Inverted stratigraphy can be detected by examining at least three layers of a core sample in the rim of an impact crater. Proceeding from the top down, the surface layer contains the youngest material that accretes by ordinary eolian and sedimentary processes. Immediately below the youngest layer there is a layer of older material that was excavated and flipped over during the formation of the elevated rim. Below the layer of older material is a layer of young material that was the original surface of the terrain before the impact cavity formed. Deeper layers contain progressively older material.
Ted Bunch and 17 co-authors published a paper in 2012 that shows the dates obtained at different depths of a single test location in the rim of a Carolina Bay near Blackville, South Carolina. The samples for optically stimulated luminescence were taken at 107, 152, and 183 centimeters below the surface. The layer at 107 centimeters had an age of 11.5 thousand years. The layer at 152 centimeters had a date of 18.5 thousand years, and the layer at 183 centimeters had a date of 12.9 thousand years. This clearly shows inverted stratigraphy since an older layer is sandwiched between two relatively younger layers.

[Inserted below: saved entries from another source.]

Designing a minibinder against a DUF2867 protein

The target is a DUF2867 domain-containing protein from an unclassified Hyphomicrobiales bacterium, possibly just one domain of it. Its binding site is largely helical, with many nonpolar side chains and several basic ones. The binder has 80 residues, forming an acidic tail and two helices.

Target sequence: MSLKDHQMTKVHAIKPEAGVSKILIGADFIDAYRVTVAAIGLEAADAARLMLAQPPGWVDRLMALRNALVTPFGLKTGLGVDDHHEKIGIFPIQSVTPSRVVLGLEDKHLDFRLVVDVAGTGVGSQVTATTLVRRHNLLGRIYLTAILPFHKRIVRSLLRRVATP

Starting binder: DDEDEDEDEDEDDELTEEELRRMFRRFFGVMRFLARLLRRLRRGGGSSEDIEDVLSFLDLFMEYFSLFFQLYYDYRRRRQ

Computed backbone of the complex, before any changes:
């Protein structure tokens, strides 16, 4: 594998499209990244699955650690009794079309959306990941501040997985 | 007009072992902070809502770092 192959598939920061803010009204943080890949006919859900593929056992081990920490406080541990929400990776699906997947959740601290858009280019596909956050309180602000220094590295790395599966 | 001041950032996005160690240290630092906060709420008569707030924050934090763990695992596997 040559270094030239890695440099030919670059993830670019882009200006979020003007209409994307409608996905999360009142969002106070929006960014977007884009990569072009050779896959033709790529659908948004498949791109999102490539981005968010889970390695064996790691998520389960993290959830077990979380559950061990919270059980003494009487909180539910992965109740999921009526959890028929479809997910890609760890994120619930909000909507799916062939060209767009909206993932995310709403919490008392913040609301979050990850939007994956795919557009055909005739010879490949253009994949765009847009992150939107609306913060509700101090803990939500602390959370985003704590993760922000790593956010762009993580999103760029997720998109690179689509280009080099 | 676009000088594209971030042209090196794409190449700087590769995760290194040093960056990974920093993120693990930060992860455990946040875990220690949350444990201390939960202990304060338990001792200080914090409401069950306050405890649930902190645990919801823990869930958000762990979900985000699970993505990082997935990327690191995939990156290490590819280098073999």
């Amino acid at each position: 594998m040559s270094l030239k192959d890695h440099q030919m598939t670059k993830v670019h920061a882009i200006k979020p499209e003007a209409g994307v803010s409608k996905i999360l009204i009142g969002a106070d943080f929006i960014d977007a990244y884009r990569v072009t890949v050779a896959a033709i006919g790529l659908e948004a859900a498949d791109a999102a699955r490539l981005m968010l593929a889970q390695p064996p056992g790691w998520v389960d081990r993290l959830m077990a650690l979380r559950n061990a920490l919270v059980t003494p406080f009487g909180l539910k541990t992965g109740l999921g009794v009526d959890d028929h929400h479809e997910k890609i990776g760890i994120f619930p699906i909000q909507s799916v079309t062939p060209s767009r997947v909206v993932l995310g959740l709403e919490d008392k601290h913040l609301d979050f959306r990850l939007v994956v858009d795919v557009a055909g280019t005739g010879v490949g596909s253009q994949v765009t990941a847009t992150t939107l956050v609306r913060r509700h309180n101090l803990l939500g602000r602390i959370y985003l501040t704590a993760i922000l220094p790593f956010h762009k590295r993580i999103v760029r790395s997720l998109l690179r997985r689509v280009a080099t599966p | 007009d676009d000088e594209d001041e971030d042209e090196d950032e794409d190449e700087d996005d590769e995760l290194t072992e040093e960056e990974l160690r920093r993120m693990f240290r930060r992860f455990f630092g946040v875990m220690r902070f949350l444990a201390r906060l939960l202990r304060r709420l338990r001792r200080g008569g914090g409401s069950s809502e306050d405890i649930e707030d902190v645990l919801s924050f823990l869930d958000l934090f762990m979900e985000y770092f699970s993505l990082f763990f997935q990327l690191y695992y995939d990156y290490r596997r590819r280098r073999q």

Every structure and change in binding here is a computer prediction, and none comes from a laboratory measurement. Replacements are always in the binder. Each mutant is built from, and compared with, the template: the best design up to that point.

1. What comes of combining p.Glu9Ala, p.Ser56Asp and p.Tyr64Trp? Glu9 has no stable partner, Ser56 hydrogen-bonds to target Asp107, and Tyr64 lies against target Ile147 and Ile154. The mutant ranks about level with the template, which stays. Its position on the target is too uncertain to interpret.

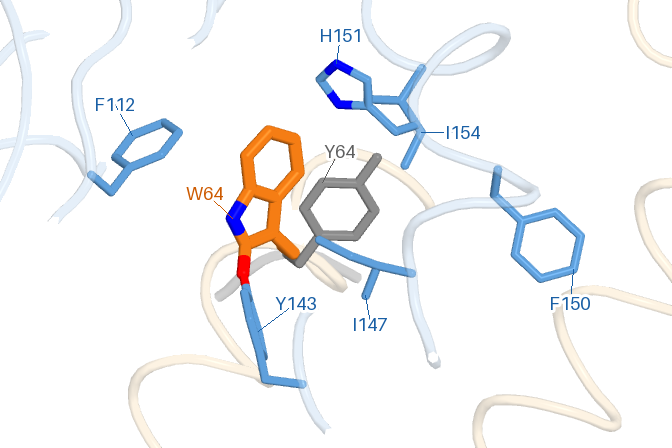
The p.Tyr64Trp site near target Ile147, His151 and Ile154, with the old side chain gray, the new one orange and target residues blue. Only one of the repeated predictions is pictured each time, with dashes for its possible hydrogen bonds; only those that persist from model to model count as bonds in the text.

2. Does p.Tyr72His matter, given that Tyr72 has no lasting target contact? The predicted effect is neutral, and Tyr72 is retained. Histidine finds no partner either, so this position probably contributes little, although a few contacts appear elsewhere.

In 2012, the rims of the Carolina Bays were thought to be eolian in origin, that is, created by wind-blown sand, so the layer showing the inversion was excluded as explained in the paper: The two dates at 107 and 183 centimeters below the surface were used to generate an age-depth model, excluding the sample at 152 centimeters because of the large magnitude of the age reversal, that is, older sediments lying stratigraphically higher than younger sediments. As far as I know, this is the only publication that has done such detailed analysis at different depths of a Carolina Bay rim. This paper illustrates why it is important to report all data, even data that seems anomalous. The date that was considered abnormal and was discarded by Ted Bunch and his colleagues has been very valuable for supporting the impact origin of the Carolina Bays.
The Younger Dryas Impact Hypothesis proposes that a cosmic impact in the Northern Hemisphere was responsible for a megafaunal extinction and the onset of the Younger Dryas cooling event. This paper by James Kennett, published in 2015, establishes the date of the proposed extraterrestrial impact at about 12,800 calendar years before the present. This date is consistent with the base layer identified by Ted Bunch in 2012. The use of contextual dating for determining the age of the Carolina Bays relative to the ice sheet advances and retreats indicates that the bays were emplaced after the ice retreated approximately 18,000 years ago, so they cannot be older than that. The dates of the inverted stratigraphy studied by Ted Bunch indicate that the Carolina Bays originated at the Younger Dryas Boundary approximately 12,900 years ago. All the evidence indicates that the Carolina Bays are relatively young geological features.